While she hasn’t yet been able to answer all those questions, she’s dedicated to the process, and to being a voice for herself and other people of color. She doesn’t hesitate to burn the candle on both ends, from protesting in the streets every Friday, Saturday and Sunday after Trump was elected and George Floyd was murdered, to actively having uncomfortable conversations with members of her family, including her father and her fiancé, Jack.

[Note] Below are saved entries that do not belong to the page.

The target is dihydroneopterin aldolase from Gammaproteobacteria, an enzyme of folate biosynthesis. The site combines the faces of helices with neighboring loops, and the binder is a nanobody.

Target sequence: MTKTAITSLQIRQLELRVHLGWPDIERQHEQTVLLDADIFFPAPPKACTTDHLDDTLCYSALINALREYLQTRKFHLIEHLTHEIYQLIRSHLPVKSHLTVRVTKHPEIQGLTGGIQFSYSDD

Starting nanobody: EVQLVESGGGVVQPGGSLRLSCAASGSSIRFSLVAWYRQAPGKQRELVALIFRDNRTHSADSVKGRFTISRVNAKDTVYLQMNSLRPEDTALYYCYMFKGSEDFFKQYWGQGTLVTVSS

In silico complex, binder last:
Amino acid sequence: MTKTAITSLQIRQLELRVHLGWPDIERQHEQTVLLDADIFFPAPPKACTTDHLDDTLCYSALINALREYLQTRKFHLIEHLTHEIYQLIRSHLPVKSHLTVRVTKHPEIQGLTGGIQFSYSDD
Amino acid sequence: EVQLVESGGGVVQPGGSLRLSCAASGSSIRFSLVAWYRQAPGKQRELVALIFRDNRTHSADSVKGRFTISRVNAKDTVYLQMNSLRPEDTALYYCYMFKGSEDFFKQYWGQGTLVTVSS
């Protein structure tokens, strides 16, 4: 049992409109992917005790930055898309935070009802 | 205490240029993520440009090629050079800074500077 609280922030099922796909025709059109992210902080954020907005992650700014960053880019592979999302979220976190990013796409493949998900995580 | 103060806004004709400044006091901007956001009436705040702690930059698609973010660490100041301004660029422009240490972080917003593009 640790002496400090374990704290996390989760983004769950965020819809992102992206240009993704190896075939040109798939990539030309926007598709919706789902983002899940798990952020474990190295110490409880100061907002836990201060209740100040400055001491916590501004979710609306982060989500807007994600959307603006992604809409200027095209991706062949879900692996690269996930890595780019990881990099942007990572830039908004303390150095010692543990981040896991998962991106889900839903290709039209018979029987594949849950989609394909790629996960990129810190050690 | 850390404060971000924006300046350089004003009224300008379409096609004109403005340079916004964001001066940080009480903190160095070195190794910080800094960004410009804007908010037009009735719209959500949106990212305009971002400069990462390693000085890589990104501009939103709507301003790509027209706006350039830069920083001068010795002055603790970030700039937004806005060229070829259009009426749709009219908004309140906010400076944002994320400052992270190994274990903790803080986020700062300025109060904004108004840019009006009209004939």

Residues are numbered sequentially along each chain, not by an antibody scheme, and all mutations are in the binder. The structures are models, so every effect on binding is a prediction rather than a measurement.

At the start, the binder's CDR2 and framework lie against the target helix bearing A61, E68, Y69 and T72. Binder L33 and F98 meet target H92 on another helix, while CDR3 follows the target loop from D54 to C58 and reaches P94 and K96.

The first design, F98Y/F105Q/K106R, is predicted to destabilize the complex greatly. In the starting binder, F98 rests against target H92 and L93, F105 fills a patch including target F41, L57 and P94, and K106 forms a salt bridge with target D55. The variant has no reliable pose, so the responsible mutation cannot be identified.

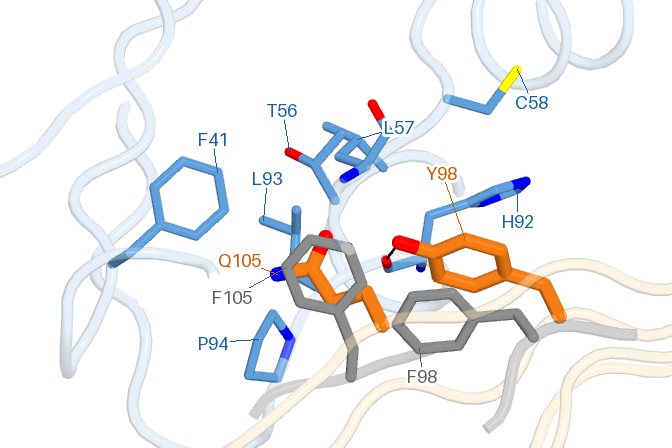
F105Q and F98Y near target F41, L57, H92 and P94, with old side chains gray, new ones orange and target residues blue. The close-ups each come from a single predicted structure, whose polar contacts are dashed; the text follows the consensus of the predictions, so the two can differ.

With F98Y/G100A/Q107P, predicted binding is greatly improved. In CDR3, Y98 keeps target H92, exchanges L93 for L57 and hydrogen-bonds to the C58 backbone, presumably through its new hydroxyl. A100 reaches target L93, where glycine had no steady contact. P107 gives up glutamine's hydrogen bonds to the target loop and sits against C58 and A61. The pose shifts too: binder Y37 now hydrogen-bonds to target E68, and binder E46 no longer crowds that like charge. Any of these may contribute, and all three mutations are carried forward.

She remembers talking to Jack about the inherent privilege he has in this world as an intelligent, charming white man, and how he’s been able to move through life with an ease that she will never know. She remembers being dismissed by her father as a hippie liberal when she brought up the trickle-down effect of Trump’s racism, but instead of letting him laugh her off, she challenged him to dig deeper and see things from her perspective. In the past four to five years, she’s regularly shocked people who are used to a tamer Casha with her passion for social justice.
“I do approach all that stuff with a more Socratic method, because I will not always agree with everybody, and they won’t always agree with me, but I think I can get people to at least start thinking,” she continues. “That’s what I did with my dad, I just asked him questions and then he did the work. Cause people don’t learn if you’re just like, ‘You will believe this.’”
“One thing has to spark for it to ignite this train of thought,” she continues. “It just takes sitting with somebody to be like, this is kind of fucked up, and this is why I think it’s fucked up, but why don’t you think it’s fucked up?”
After growing up watching her mom stay silent about the racism she experienced as a non-native English speaker, Casha will stay silent no more. She’s defying the model minority stereotype of the quiet and easy Asian woman who just keeps her emotions bottled inside and acts like nothing happened. And as a result, she’s not only become more protective of her mother, but also of the world at large.
“I don’t know how somebody can look at somebody, without knowing anything about them, and just project all this negativity that then turns into hate,” she says. “It’s hard for me cause I just don’t get it because I don’t look at anybody and feel that way.”
“Why are we putting people in any type of box?” she adds. “Humans are fluid and they’re allowed to be fluid and when you start to accept the fluidity of being human then your mind will open up.”
Casha’s dedication to make the world a more beautiful place isn’t limited to opening minds through tough conversations. She’s also passionate about the environment, and is currently a full-time student—in addition to her full-time work as a freelance set designer and prop stylist—studying geography, with the hopes of eventually earning her master’s in environmental studies. In 2017, she created an organization called Allies of Mother Earth, that hosts clean ups around the greater Los Angeles region. She hopes to one day elevate it to the next level by volunteering at schools in low-income areas and teaching students about the earth and sustainability.
“I think for change to really happen, we have to keep talking about it and I know with any type of change people are like, ‘It has to happen at the top, so I’m not going to do anything,’ and that’s the wrong mentality,” she says. “Cause it’s the same for environmental work—if we all do something that inspires somebody else to do something, then we create this whole blossoming of change. I think we are already doing the work.”